Stored entries =>
=== Begin Enclosure ===

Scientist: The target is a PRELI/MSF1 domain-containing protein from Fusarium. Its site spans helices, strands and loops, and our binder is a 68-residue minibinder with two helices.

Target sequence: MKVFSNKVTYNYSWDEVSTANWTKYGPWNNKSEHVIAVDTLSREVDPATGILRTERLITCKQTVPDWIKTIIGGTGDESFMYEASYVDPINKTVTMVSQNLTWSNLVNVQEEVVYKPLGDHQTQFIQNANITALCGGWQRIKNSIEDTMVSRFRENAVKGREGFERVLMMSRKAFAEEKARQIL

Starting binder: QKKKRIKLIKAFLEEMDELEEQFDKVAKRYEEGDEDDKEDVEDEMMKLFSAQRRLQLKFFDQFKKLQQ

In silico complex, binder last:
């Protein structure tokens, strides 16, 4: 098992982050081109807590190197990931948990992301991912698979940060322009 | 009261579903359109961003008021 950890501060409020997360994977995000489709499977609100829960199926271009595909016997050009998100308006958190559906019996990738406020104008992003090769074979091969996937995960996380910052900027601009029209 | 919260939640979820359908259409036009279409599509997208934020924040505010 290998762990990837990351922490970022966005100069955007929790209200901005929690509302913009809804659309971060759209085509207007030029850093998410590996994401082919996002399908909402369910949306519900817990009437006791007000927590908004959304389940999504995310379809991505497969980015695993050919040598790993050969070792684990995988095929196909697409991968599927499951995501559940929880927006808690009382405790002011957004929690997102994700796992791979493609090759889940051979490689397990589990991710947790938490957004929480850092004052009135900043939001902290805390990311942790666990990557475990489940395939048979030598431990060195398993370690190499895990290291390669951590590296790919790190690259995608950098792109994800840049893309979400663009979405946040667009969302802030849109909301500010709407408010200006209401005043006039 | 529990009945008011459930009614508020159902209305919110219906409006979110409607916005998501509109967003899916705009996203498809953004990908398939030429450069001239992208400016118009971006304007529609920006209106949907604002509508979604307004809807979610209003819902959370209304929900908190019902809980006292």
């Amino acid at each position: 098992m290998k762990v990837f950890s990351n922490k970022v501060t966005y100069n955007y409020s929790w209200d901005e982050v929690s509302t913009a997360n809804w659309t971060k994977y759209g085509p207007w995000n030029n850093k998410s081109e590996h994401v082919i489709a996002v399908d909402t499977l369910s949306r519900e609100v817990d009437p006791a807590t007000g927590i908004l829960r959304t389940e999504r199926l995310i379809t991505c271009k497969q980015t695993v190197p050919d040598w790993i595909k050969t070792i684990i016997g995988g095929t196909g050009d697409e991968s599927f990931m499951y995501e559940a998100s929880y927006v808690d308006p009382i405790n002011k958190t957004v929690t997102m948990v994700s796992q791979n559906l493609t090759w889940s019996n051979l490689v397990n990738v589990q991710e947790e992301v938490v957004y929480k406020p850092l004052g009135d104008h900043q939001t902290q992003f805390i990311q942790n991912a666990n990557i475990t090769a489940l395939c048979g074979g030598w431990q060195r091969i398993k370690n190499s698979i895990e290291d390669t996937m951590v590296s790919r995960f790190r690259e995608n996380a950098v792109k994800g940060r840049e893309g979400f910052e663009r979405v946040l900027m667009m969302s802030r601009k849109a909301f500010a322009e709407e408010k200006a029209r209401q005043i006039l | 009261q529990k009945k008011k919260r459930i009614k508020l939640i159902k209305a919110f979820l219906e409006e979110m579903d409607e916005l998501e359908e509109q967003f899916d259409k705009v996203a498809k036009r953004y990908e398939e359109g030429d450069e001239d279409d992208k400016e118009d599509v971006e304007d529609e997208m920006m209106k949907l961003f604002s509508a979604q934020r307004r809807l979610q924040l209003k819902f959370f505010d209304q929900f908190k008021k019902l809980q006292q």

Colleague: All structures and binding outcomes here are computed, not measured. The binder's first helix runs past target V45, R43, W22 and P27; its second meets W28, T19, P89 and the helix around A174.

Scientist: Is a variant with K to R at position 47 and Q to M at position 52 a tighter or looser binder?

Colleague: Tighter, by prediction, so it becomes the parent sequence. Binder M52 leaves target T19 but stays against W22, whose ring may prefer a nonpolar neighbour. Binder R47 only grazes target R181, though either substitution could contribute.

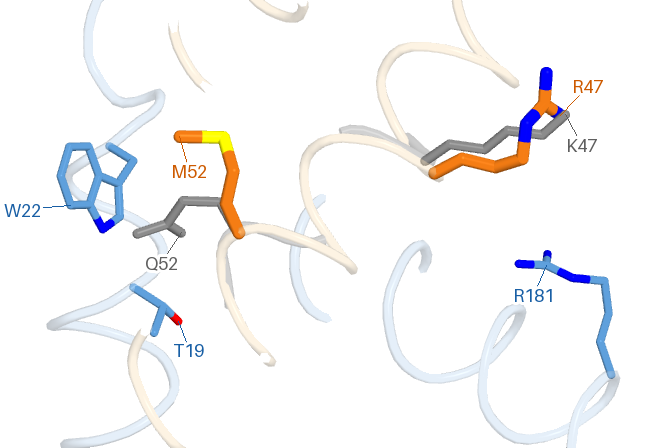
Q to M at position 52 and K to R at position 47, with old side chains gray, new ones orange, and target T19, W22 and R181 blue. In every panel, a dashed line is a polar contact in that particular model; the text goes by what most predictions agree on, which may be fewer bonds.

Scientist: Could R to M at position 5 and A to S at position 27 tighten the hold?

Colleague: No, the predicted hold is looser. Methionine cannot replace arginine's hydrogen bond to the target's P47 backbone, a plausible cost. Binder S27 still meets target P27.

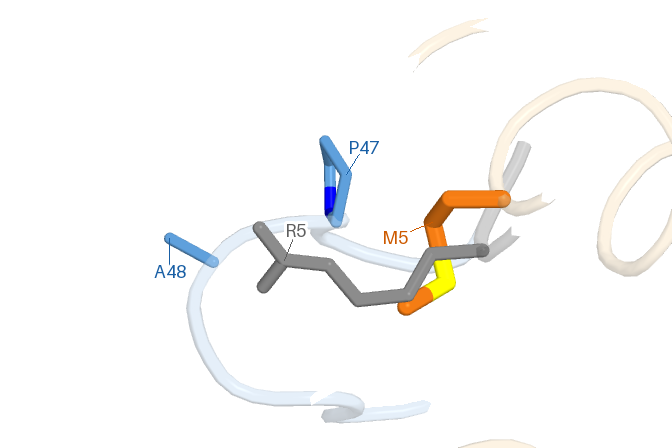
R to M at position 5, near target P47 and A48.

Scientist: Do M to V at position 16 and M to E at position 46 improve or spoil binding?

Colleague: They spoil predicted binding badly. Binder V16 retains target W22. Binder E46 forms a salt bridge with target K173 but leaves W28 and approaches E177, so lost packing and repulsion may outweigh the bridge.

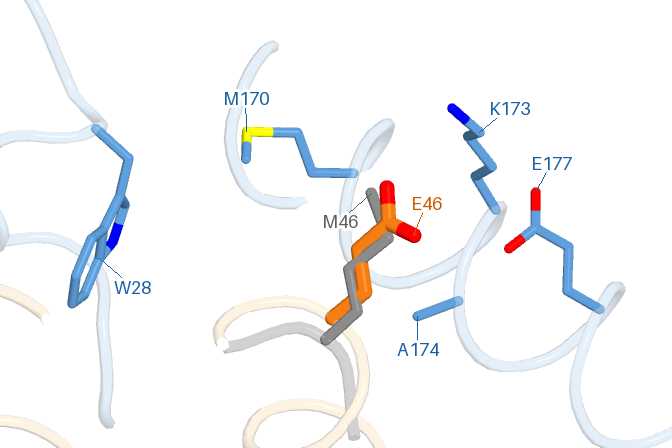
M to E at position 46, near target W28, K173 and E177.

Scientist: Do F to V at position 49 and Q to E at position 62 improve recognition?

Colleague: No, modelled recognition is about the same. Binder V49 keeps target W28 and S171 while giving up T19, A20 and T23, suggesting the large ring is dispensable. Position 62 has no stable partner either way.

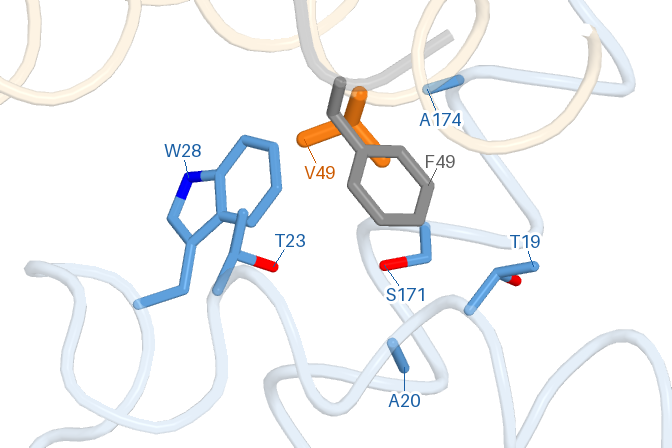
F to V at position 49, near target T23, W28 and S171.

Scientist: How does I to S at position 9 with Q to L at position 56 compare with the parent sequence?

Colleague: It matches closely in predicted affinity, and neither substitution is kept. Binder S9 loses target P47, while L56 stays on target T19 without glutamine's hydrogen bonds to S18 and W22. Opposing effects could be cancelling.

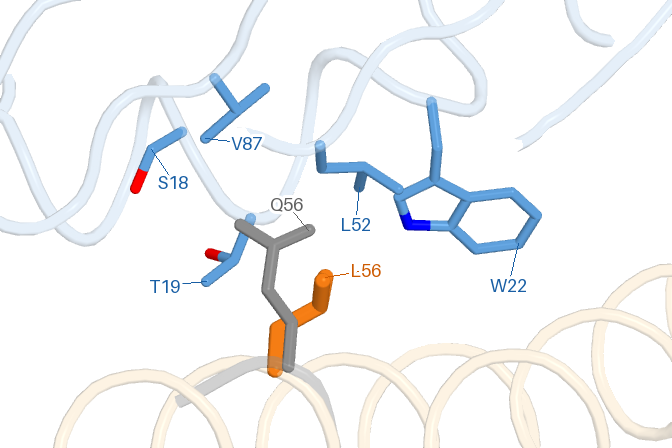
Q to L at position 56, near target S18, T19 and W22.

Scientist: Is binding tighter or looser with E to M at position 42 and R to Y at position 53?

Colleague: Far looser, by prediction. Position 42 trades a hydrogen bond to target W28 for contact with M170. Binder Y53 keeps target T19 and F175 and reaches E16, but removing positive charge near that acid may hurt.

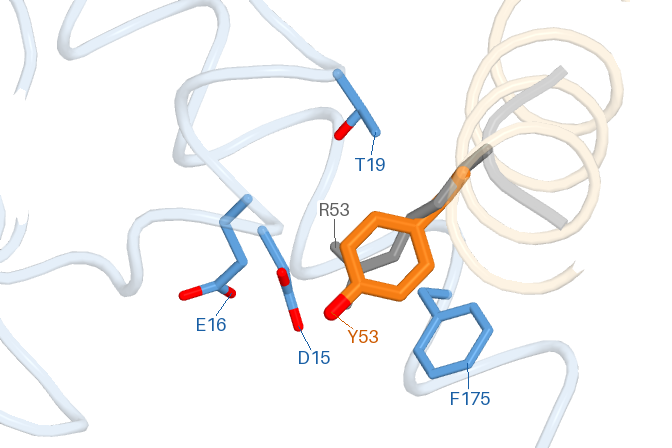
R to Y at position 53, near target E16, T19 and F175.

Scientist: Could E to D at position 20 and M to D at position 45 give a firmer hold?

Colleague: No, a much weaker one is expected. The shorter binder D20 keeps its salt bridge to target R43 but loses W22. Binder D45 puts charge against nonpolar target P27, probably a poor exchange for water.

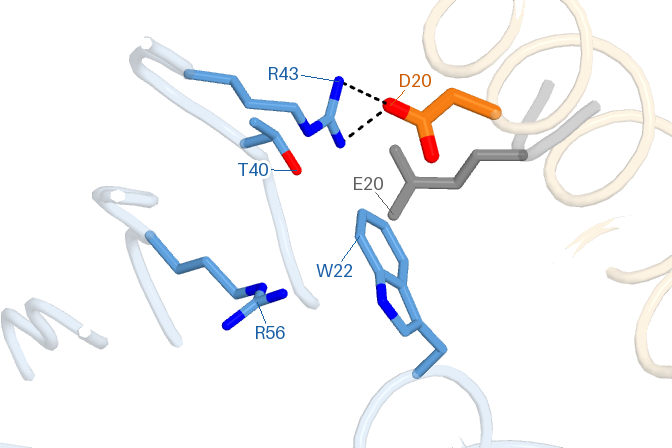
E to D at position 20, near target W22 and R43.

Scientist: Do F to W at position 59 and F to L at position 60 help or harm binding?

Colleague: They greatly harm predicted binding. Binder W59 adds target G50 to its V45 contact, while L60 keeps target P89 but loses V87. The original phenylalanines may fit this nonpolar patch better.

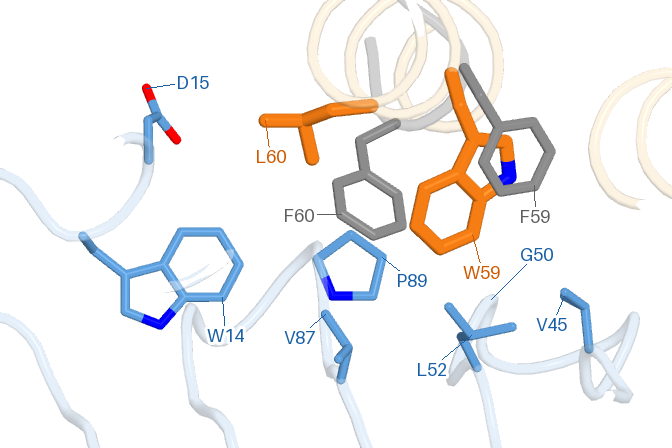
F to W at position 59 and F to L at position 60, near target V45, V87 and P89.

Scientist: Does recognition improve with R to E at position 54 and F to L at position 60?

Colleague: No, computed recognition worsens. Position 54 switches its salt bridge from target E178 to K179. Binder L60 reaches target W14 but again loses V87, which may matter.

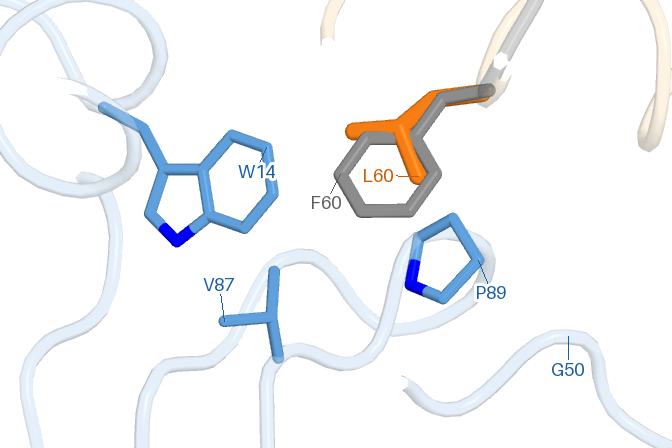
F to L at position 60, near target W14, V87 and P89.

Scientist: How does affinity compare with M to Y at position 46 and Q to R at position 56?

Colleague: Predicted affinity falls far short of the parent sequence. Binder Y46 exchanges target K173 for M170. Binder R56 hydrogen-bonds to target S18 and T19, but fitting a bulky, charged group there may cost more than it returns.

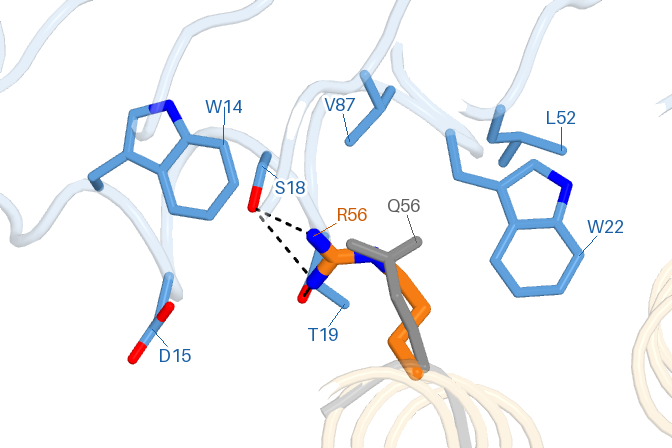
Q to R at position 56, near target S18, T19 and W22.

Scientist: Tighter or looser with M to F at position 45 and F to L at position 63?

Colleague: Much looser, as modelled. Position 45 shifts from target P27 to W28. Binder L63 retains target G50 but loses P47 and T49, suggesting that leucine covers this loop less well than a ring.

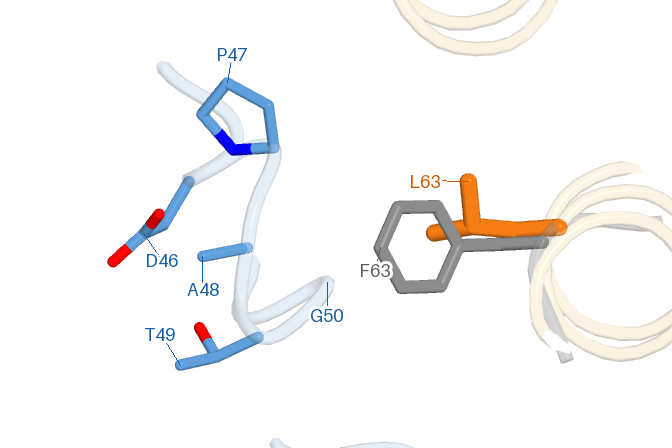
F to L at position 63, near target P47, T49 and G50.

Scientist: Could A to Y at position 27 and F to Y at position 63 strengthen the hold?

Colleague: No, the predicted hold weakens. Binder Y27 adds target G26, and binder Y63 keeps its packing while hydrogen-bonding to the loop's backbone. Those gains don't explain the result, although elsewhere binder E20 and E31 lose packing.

=== End Enclosure ===

ABOUT THIS TASK =>
Keeping every character as it is, restate the lines above that run from the line with "F to V at position 49, near" through the line with "Colleague: It matches", both included, and nothing else.

TASK SOLUTION =>
F to V at position 49, near target T23, W28 and S171.

Scientist: How does I to S at position 9 with Q to L at position 56 compare with the parent sequence?

Colleague: It matches closely in predicted affinity, and neither substitution is kept. Binder S9 loses target P47, while L56 stays on target T19 without glutamine's hydrogen bonds to S18 and W22. Opposing effects could be cancelling.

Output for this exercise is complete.